= Hong Chen (engineer) =

Chinese engineer (born 1963)

Hong Chen (陈虹, born 1963) is a Chinese engineer specializing in control theory and its application to automotive control systems and automated driving. She is a distinguished professor of control science and engineering at Tongji University in Shanghai,, dean of the Tongji University College of Electronic and Information Engineering, and holder of the Porsche Chair at Tongji University.

==Education and career==
Chen was a student of process control at Zhejiang University, where she earned a bachelor's degree in 1983 and a master's degree in 1986. In 1986, she joined the faculty of Jilin University. She went to the University of Stuttgart in Germany for doctoral study in system dynamics and control engineering, beginning in 1993, and completed her Ph.D. there in 1997. Her dissertation, Stability and Robustness Considerations in Nonlinear Model Predictive Control, was supervised by Frank Allgöwer.

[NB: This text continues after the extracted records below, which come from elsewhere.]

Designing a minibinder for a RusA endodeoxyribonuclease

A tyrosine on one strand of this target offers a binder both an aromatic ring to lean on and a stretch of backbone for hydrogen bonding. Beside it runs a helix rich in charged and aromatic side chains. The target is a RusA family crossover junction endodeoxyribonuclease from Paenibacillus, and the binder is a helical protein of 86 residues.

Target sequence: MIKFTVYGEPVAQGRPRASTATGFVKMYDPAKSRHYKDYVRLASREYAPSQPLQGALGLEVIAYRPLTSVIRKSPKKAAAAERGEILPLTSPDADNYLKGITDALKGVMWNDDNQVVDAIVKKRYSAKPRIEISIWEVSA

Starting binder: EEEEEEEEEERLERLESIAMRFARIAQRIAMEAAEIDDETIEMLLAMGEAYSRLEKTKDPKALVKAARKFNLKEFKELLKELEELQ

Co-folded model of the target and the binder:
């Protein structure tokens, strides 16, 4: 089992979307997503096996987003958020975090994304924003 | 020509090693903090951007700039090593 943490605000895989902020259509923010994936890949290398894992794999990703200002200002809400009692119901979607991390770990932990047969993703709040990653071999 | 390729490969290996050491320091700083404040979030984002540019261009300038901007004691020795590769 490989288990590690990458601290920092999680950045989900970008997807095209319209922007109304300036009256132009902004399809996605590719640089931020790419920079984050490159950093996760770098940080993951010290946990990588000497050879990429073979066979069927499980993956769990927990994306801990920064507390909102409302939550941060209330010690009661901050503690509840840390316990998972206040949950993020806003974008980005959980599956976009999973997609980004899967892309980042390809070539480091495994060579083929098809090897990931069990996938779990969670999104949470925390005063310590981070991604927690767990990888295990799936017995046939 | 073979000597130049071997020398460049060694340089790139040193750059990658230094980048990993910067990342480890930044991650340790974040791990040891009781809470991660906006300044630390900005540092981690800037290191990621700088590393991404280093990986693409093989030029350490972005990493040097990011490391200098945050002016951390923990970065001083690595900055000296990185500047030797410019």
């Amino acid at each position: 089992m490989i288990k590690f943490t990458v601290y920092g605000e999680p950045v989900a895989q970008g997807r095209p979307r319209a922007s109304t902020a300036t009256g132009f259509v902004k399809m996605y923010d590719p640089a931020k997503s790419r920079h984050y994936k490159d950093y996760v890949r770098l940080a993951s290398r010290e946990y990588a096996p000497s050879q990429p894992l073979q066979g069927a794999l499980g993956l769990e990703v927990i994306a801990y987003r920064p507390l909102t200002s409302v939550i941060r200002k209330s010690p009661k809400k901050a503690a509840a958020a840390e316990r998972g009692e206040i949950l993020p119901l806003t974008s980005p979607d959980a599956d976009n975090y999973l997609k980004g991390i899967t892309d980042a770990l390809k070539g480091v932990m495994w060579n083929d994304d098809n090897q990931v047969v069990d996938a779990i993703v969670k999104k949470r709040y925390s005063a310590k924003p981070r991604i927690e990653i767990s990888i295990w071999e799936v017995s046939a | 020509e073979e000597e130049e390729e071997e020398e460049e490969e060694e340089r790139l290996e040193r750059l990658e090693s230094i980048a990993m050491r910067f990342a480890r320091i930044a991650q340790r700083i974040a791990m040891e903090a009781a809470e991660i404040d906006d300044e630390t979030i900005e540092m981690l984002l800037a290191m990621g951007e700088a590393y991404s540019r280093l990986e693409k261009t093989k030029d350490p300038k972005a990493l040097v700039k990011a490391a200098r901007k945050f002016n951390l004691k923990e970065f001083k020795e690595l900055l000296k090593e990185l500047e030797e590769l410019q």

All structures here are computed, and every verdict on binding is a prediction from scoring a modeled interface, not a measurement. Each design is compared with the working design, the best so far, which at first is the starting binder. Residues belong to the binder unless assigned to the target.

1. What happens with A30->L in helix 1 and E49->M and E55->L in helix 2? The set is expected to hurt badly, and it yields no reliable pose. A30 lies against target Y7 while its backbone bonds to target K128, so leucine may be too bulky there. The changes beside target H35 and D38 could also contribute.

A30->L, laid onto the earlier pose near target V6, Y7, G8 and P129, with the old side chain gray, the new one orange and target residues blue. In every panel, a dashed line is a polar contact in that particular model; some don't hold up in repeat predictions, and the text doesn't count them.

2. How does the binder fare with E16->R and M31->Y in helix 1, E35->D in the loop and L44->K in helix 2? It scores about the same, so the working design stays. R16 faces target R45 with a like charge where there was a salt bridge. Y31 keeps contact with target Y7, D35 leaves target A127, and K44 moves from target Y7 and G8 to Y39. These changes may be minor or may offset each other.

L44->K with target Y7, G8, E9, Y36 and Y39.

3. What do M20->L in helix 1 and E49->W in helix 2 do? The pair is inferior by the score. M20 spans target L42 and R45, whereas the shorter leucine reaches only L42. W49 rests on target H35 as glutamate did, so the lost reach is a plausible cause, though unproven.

She returned to Jilin in 1999 as a professor, later becoming Tang Aoqing Professor and Director of the State Key Laboratory of Automotive Simulation and Control. In 2019 she moved to Tongji University as a distinguished professor; she was named as the dean of the College of Electronic and Information Engineering in 2020.

==Recognition==
Chen was elected as an IEEE Fellow, in the 2023 class of fellows, "for contributions to predictive control and applications in automotive systems".